GIVEN DATA below:
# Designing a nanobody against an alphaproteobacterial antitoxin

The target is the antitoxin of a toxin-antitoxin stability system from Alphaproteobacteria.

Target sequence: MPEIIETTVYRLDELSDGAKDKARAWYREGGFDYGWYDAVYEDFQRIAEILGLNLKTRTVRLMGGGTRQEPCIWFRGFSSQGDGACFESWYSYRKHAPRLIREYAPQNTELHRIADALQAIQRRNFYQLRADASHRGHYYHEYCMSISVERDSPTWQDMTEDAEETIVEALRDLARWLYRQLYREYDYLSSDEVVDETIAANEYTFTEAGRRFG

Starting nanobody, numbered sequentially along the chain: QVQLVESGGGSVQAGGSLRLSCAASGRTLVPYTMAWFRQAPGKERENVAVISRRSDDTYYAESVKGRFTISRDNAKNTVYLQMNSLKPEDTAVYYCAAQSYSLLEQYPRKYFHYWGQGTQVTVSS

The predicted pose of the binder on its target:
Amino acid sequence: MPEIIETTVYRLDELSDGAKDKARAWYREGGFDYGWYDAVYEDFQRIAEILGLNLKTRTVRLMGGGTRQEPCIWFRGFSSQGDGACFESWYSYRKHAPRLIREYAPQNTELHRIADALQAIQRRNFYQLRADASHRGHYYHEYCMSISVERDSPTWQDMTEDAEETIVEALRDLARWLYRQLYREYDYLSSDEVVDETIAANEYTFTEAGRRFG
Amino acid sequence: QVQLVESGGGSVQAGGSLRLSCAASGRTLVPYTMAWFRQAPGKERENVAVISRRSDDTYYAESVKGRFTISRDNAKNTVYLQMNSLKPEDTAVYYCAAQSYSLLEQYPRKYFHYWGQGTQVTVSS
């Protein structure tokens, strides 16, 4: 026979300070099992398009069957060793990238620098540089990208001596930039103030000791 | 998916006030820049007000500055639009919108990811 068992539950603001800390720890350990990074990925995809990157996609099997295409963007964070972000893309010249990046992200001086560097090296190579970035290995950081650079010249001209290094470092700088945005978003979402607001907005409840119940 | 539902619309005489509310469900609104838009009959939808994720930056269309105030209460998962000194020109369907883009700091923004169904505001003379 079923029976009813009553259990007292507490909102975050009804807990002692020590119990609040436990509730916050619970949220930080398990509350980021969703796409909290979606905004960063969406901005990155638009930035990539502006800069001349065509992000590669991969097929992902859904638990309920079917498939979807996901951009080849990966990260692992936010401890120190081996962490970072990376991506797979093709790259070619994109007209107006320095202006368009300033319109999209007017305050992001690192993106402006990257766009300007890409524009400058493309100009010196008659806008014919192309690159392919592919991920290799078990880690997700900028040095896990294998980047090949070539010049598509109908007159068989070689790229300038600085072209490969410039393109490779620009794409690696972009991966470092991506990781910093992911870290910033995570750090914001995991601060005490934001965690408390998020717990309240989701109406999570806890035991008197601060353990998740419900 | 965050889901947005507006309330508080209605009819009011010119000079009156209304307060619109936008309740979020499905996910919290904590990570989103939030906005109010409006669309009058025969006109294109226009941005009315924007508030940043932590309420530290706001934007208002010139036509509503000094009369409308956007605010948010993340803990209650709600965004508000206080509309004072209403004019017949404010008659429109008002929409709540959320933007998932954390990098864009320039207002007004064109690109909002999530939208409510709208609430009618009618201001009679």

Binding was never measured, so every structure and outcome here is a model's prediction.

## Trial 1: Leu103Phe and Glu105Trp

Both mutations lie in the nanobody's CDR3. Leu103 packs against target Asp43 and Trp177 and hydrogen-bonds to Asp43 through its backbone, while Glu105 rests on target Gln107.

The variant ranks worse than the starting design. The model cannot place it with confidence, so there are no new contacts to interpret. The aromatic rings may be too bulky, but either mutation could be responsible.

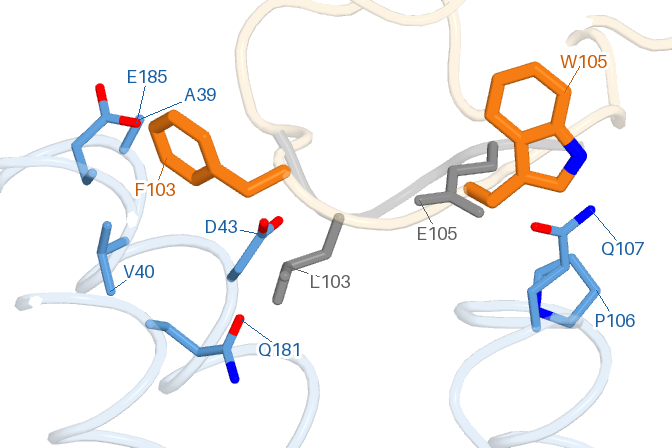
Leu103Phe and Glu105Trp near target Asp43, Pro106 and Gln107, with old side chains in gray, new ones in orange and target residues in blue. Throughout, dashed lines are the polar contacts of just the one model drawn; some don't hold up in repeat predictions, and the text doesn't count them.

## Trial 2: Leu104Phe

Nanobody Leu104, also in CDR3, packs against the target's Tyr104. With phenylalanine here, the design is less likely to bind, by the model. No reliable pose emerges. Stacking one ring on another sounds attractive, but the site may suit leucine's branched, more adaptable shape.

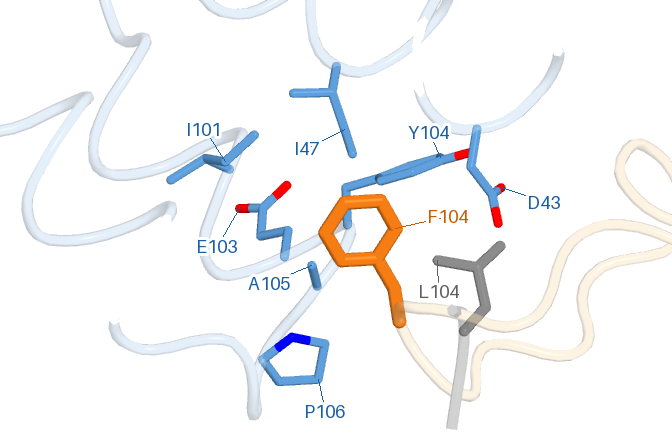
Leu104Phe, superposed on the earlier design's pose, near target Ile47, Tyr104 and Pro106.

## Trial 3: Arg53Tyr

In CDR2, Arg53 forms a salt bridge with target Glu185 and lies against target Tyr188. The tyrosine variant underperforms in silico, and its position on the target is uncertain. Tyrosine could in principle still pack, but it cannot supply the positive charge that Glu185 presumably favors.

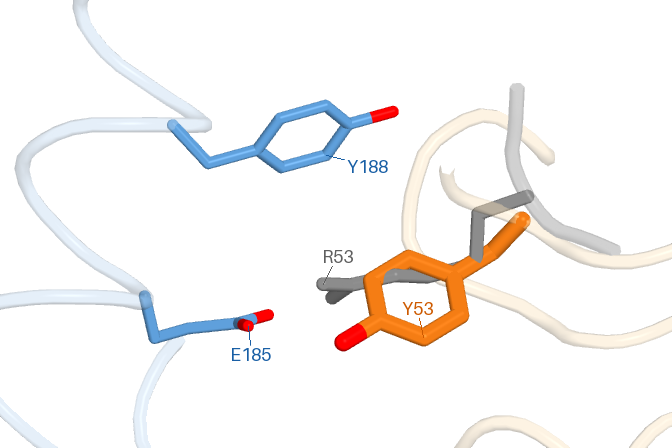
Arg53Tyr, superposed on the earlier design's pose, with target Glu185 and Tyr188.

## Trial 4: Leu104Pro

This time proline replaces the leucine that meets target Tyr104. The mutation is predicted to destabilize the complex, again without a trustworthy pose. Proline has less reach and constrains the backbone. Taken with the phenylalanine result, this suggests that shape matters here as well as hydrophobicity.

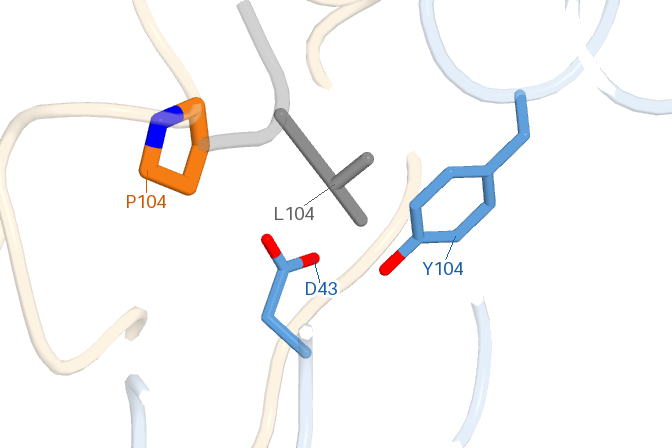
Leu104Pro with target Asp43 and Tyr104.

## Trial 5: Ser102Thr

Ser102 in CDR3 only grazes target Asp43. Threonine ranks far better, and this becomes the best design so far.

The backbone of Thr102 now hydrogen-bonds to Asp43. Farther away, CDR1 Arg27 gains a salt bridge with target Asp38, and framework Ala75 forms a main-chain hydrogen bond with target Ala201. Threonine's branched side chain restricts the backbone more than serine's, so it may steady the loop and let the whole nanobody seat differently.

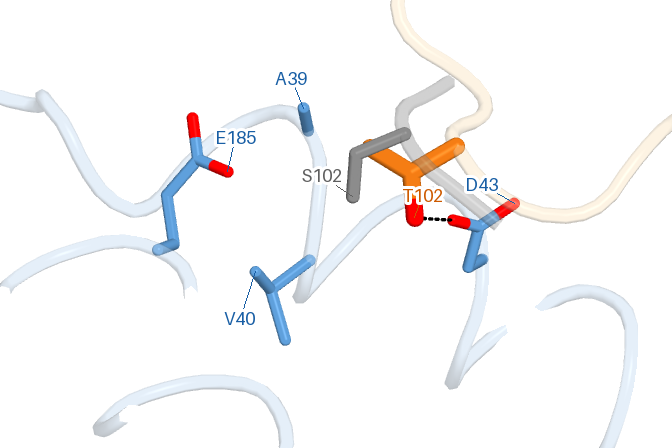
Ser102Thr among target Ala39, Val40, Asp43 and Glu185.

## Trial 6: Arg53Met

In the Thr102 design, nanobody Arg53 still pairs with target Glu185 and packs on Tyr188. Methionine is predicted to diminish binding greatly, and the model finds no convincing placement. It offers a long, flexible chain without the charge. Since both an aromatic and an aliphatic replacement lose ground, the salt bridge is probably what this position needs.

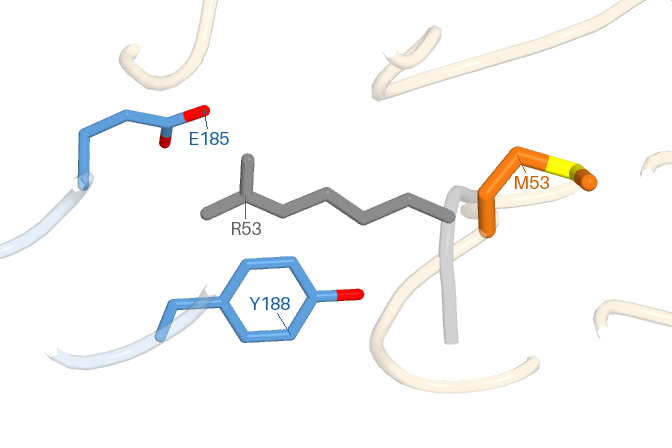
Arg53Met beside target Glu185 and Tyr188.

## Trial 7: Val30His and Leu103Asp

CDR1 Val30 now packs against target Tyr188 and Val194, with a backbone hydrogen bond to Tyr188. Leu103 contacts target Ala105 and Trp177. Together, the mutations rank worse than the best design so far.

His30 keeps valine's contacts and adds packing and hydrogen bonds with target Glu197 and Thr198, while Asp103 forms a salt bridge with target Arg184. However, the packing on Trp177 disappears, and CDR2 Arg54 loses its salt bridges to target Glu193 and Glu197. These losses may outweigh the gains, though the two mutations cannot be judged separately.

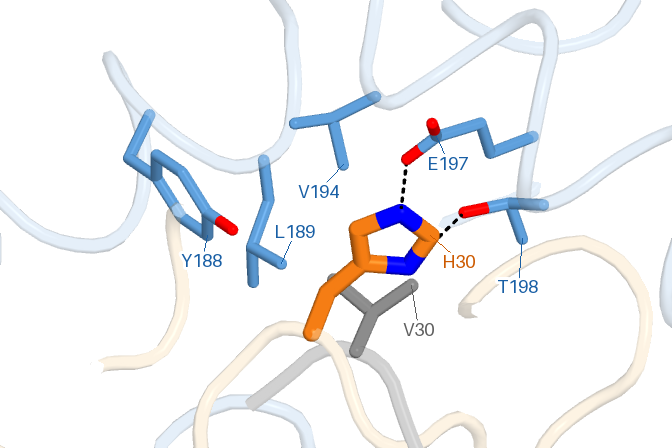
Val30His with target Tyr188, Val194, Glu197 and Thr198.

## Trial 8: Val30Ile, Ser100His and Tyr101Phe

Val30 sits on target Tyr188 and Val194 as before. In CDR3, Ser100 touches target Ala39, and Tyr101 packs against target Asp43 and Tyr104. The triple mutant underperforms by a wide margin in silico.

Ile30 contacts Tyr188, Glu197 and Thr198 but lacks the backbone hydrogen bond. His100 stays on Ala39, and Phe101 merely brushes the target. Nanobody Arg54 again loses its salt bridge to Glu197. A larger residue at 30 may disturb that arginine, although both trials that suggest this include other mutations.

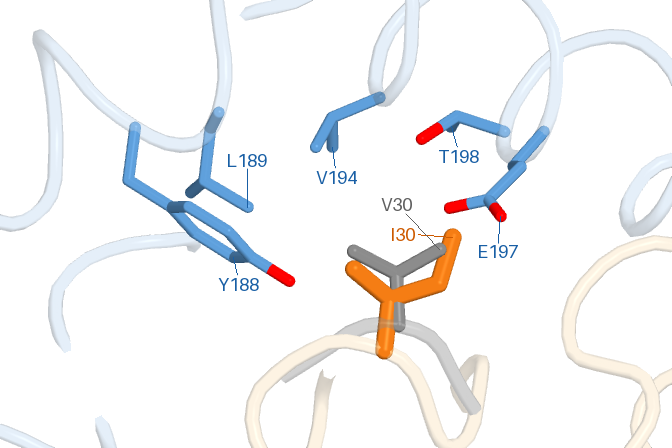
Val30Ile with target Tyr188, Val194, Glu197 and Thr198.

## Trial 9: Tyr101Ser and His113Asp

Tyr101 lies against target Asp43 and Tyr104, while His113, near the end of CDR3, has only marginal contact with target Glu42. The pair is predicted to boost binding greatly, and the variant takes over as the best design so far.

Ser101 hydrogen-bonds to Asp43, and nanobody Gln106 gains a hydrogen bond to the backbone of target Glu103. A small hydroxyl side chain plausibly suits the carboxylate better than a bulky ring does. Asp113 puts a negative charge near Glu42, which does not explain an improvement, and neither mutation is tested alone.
End of GIVEN DATA.
GIVEN DATA below:
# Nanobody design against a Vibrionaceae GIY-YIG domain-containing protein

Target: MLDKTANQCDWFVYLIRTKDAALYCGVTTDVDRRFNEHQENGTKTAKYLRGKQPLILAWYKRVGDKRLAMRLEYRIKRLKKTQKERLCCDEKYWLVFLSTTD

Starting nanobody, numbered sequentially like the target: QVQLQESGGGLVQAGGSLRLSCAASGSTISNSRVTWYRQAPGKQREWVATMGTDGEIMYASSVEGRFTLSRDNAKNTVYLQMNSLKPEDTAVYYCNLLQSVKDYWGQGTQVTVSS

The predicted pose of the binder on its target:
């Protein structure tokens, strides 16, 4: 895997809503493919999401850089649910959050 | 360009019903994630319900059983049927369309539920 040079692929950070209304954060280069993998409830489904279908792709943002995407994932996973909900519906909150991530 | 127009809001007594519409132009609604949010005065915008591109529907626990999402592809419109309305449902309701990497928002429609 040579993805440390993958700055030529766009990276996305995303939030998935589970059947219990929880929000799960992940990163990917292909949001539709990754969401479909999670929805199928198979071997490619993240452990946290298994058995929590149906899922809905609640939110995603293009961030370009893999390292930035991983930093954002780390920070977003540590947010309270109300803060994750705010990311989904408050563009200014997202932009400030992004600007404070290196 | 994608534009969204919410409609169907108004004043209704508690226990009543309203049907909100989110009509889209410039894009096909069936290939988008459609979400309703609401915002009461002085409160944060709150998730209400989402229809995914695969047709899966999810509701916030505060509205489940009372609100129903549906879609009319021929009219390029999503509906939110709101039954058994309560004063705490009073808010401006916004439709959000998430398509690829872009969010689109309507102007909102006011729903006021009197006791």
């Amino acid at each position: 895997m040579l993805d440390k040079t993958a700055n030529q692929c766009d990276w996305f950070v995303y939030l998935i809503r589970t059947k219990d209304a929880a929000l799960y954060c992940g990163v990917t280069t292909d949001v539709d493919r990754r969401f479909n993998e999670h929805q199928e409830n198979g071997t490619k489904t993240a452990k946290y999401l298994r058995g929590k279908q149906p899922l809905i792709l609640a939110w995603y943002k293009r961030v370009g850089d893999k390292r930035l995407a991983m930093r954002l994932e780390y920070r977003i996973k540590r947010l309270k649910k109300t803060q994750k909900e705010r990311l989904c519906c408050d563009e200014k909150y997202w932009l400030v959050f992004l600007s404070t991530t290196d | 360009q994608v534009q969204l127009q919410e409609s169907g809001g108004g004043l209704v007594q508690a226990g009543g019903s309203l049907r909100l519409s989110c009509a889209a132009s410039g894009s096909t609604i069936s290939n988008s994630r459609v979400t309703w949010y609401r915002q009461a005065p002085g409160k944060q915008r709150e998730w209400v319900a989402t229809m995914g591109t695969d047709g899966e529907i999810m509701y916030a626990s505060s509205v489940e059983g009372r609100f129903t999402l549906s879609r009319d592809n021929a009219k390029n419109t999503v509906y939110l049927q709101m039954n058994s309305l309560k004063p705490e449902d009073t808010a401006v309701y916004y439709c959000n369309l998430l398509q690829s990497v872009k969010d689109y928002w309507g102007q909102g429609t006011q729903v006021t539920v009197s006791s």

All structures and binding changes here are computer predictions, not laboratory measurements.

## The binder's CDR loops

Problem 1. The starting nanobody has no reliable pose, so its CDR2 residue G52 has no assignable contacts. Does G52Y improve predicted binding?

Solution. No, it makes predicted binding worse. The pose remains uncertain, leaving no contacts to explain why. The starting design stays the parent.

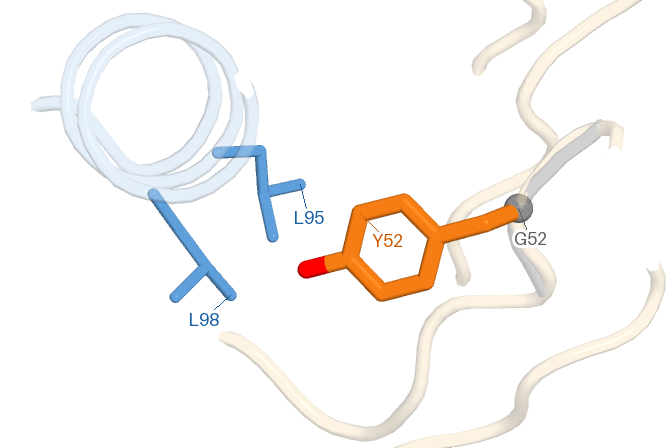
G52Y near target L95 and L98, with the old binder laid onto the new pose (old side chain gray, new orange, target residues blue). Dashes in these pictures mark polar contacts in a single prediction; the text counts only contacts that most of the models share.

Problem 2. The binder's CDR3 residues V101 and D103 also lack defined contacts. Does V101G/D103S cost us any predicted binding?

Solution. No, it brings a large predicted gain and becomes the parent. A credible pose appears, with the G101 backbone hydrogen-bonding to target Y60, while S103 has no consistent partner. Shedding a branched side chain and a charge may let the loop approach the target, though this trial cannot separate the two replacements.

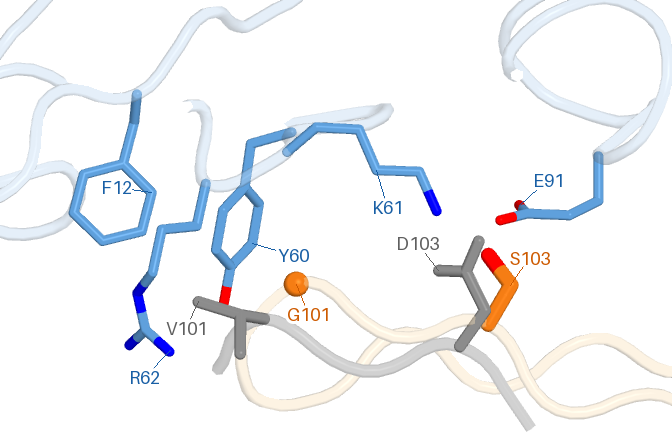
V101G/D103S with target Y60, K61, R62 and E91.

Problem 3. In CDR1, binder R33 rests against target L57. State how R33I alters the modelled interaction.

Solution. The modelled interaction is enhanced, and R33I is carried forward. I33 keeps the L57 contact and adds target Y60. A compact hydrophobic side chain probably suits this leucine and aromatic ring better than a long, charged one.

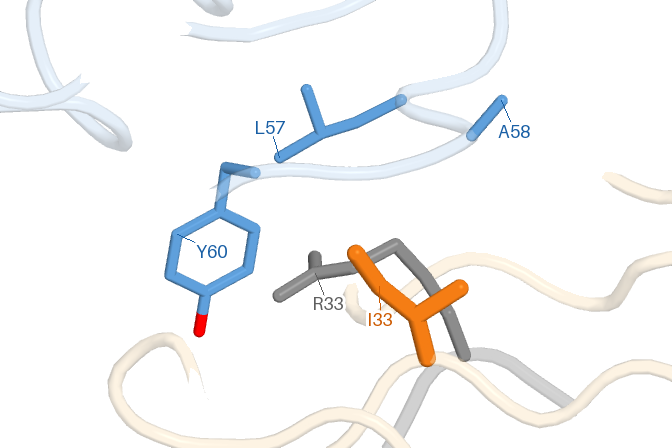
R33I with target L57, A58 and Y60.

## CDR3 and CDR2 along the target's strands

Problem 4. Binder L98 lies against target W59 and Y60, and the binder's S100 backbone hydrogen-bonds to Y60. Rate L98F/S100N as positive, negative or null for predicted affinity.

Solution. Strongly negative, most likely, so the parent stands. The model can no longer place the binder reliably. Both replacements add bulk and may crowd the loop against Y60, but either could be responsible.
End of GIVEN DATA.
TASK BRIEF → With the line holding "Both mutations lie" as the first and the line holding "The variant ranks" as the last, set down that range of the entries above exactly, and nothing else.

WRITTEN REPLY →
Both mutations lie in the nanobody's CDR3. Leu103 packs against target Asp43 and Trp177 and hydrogen-bonds to Asp43 through its backbone, while Glu105 rests on target Gln107.

The variant ranks worse than the starting design. The model cannot place it with confidence, so there are no new contacts to interpret. The aromatic rings may be too bulky, but either mutation could be responsible.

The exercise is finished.